## Work instruction
Copy, exactly and without additions, every line in the records below from the one holding "Analyst: All structures" through the one holding "Engineer: What does N103P in CDR3 do?", both ends included.

## Data to process
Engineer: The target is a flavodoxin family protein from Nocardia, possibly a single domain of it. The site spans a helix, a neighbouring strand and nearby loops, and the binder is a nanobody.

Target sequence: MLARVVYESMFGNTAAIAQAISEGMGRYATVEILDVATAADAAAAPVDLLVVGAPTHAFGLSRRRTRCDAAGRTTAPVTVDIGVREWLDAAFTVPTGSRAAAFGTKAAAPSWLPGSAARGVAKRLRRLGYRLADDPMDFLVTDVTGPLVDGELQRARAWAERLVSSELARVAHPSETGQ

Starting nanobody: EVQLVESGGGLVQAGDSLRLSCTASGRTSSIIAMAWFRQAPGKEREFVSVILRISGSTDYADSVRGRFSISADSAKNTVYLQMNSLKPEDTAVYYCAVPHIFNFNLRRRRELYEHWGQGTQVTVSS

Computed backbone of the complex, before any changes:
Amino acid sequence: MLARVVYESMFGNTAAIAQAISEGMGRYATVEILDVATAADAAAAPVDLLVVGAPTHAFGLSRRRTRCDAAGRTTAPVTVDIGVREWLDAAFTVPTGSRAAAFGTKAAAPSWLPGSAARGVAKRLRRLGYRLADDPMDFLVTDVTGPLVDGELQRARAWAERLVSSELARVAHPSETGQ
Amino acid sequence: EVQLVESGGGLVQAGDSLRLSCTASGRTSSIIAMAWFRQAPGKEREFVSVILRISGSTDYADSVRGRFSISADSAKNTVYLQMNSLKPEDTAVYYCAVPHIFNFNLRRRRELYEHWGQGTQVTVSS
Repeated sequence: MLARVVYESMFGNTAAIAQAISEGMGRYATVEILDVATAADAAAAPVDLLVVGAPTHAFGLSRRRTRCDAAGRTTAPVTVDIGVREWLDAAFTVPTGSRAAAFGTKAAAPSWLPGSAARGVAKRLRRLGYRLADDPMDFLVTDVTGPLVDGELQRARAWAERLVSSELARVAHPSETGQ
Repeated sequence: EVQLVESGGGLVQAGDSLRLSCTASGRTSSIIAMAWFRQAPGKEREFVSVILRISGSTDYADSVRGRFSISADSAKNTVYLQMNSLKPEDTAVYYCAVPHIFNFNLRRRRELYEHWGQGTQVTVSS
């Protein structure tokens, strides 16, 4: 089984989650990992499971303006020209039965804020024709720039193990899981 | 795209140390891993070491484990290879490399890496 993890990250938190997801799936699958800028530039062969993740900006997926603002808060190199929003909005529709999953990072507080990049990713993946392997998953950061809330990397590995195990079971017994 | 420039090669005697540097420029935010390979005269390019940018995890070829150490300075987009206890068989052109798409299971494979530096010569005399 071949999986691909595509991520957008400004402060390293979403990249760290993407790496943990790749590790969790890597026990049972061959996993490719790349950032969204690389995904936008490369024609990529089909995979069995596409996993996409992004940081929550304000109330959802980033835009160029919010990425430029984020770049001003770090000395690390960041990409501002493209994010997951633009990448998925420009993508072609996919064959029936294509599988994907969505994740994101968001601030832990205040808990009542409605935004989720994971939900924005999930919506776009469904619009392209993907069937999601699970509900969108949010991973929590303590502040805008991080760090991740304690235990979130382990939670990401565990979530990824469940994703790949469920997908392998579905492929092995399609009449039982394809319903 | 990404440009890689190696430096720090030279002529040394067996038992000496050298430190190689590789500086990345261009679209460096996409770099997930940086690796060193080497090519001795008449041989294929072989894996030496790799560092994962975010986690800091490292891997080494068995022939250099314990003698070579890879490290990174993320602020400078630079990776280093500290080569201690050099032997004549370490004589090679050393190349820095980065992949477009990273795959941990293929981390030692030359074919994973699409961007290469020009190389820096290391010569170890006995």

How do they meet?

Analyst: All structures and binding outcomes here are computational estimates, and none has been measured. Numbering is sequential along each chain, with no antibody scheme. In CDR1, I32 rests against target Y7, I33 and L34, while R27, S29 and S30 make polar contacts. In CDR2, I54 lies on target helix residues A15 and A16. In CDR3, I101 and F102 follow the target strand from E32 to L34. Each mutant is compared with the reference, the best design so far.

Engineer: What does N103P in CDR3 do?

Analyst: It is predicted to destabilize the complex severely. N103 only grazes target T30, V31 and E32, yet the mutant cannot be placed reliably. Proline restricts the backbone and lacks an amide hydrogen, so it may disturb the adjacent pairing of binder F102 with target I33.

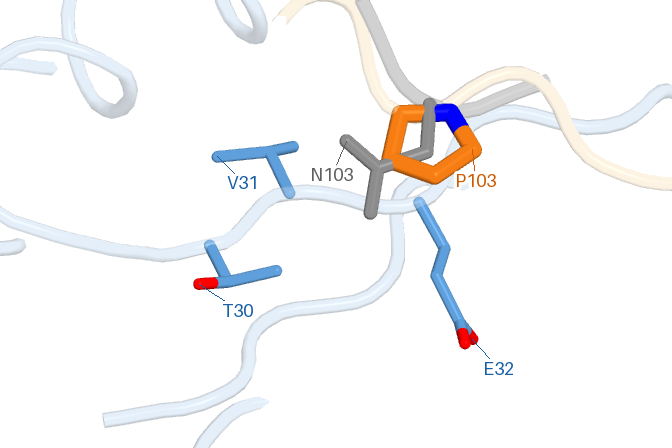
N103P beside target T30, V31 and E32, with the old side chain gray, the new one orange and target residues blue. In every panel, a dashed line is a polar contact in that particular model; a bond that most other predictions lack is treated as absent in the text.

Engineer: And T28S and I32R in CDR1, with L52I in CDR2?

## Answer to this task
Analyst: All structures and binding outcomes here are computational estimates, and none has been measured. Numbering is sequential along each chain, with no antibody scheme. In CDR1, I32 rests against target Y7, I33 and L34, while R27, S29 and S30 make polar contacts. In CDR2, I54 lies on target helix residues A15 and A16. In CDR3, I101 and F102 follow the target strand from E32 to L34. Each mutant is compared with the reference, the best design so far.

Engineer: What does N103P in CDR3 do?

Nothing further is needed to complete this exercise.